Despite the progress represented in the archive, as my readings of the archive suggests, not all progress is created equal, however, and the same can be said for Pinterest as an archival tool. Pinterest is an efficient and easy-to-use interface with the ability to collect, exhibit, curate, and share personal archives. As such, its potential for producing queer archives is technologically quite useful. However, as numerous authors have pointed out, Pinterest often upholds less savory things such as capitalism and traditional gender norms. Additionally, as I discovered in the engagement with my own archive, the visual emphasis enabled by Pinterest can highlight and reveal aspects of the LGB experience that are incredibly hetero and homonormative, as well as perpetuate a lack of intersectionality in relation to LGB identities. While Pinterest as an archival tool is useful for its ability to facilitate pattern recognition, it, like most academic tools of inquiry, does not preclude problematic archival practices. Despite many positive revelations, “The Evolution of Obama Pride” reveals how rhetorical undercuts often function in visual research processes to perpetuate already existing problematic representations.

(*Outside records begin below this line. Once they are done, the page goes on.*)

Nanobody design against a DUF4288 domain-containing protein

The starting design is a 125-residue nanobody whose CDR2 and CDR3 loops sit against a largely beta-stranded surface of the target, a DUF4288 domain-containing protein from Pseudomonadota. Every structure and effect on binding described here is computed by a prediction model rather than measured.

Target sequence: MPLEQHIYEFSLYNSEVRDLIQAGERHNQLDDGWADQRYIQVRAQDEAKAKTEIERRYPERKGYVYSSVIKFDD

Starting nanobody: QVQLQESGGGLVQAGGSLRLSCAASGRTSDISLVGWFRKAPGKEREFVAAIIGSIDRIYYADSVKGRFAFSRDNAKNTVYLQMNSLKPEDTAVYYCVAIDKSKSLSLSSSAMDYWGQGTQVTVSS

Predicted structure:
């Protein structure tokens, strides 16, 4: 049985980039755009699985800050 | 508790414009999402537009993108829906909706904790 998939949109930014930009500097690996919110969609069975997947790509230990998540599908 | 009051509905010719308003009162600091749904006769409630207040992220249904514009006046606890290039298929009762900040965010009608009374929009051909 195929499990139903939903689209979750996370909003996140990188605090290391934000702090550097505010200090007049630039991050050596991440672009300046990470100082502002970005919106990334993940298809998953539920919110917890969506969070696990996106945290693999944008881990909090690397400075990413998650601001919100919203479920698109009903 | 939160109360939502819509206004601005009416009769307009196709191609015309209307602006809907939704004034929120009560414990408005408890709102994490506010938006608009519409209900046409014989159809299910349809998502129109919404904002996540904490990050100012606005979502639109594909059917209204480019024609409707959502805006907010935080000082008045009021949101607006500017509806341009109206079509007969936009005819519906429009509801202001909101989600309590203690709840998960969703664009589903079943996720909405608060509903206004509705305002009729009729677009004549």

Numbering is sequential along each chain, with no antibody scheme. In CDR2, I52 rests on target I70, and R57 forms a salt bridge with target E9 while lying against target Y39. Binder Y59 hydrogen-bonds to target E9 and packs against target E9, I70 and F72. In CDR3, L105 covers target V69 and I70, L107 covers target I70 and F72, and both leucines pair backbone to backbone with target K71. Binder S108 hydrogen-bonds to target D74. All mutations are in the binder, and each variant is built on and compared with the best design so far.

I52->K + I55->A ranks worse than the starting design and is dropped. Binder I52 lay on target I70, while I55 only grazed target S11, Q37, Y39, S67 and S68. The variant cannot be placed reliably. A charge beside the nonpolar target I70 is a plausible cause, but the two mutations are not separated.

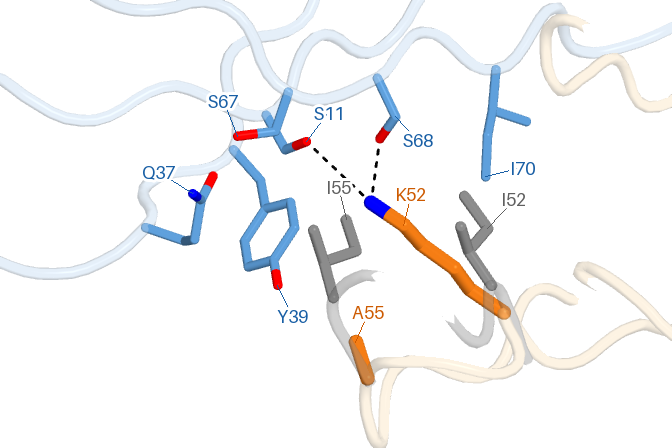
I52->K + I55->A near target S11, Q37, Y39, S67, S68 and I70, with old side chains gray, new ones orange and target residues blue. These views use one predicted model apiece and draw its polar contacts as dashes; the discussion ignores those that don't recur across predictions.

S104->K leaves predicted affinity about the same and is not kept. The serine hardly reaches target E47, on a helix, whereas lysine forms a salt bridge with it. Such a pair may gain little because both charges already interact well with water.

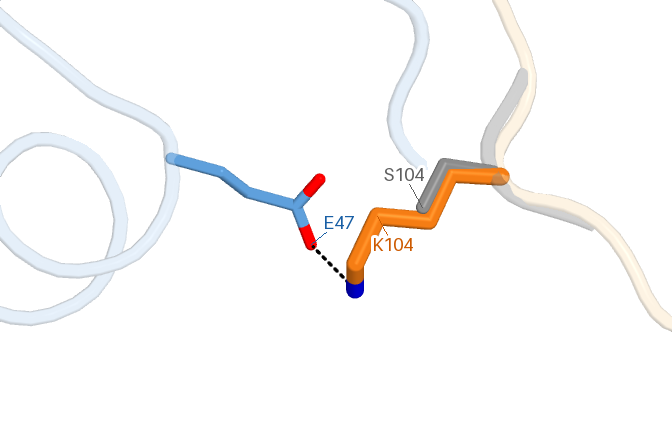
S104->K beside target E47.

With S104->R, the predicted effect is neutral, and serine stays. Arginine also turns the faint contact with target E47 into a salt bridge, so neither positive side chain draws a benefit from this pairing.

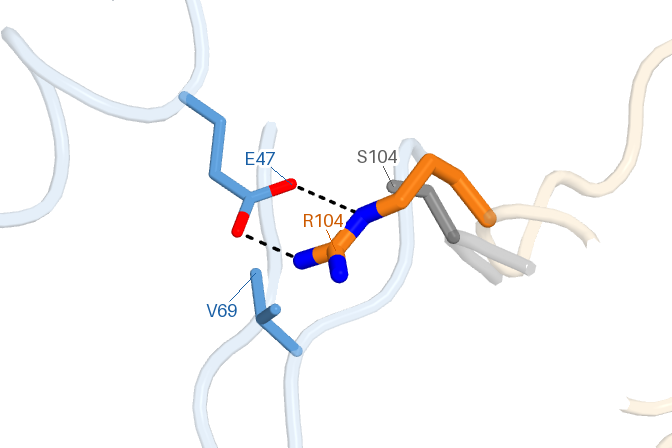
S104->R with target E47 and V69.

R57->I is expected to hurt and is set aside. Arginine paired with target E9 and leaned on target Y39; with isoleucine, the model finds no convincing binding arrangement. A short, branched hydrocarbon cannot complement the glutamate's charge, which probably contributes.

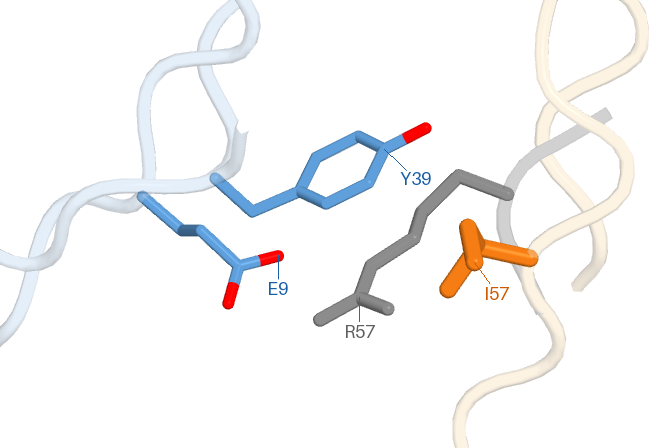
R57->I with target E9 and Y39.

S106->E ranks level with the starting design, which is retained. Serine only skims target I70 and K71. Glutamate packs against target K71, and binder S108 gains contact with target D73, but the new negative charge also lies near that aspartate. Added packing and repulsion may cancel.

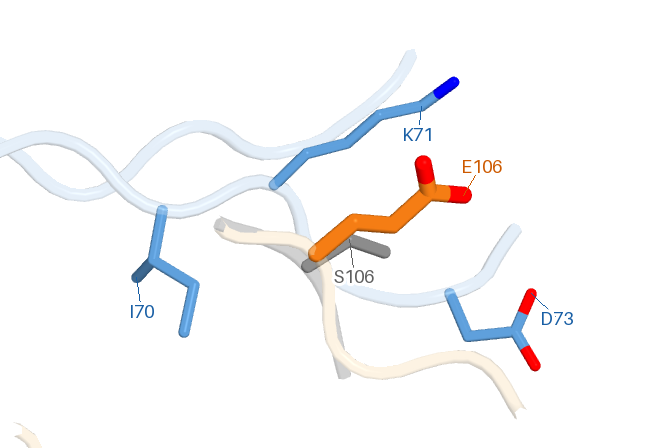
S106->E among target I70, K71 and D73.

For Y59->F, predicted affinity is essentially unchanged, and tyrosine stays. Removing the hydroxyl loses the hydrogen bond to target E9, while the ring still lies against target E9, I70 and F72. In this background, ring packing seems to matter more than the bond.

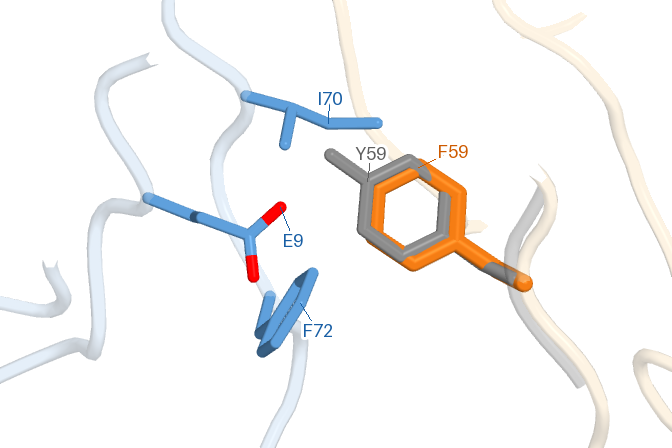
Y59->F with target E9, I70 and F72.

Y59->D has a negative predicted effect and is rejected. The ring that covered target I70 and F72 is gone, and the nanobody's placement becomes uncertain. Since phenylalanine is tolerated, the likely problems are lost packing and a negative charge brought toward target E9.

While such rhetorical undercuts ought to be avoided, I am not arguing that Pinterest be dismissed as a productive digital archival tool. Instead, I am suggesting that we approach Pinterest and its affordances as an impure platform. As Phaedra Pezzullo argues with her conceptualization of impure politics, activist and resistance tactics can never be wholly pure, and, consequently, scholars must always consider how these tactics enable democratic social relationships. Pezzulo’s argument reinforces Peel and Harding's call for us to move beyond the "pro" and "con" arguments that make up so much of the discourse surrounding same-sex marriage in academic discourses and allow for same-sex marriage to be both assimilationist and transformative. By classifying Pinterest (and "The Evolution of Obama Pride") as impure, we acknowledge both its capitalistic, assimilationist and homonormative leanings and its ability to help accomplish more transformative work. We acknowledge, in other words, that despite the archive itself potentially upholding oppressive ideologies, Pinterest as a tool can help broaden audience access to LGBTQ history and break down some accessibility barriers present in more traditional archives, affordances that can have positive social impacts for this historically underrepresented community. For example, the suicide rate among gay youth dropped when marriage equality was passed (Raifman et al.). This is a tangible result of queer youth seeing themselves and their futures represented in the media. Pinterest can aid in allowing queer communities to access their history and see themselves as having a significant place in society and culture. If we as researchers can remain mindful of the impure nature of both our archives, as well as the tools we use to build them, then digital technologies such as Pinterest can aid us in not only collecting and curating visual data but also in the circulation of visual histories that are often not only overlooked but at risk of being forgotten.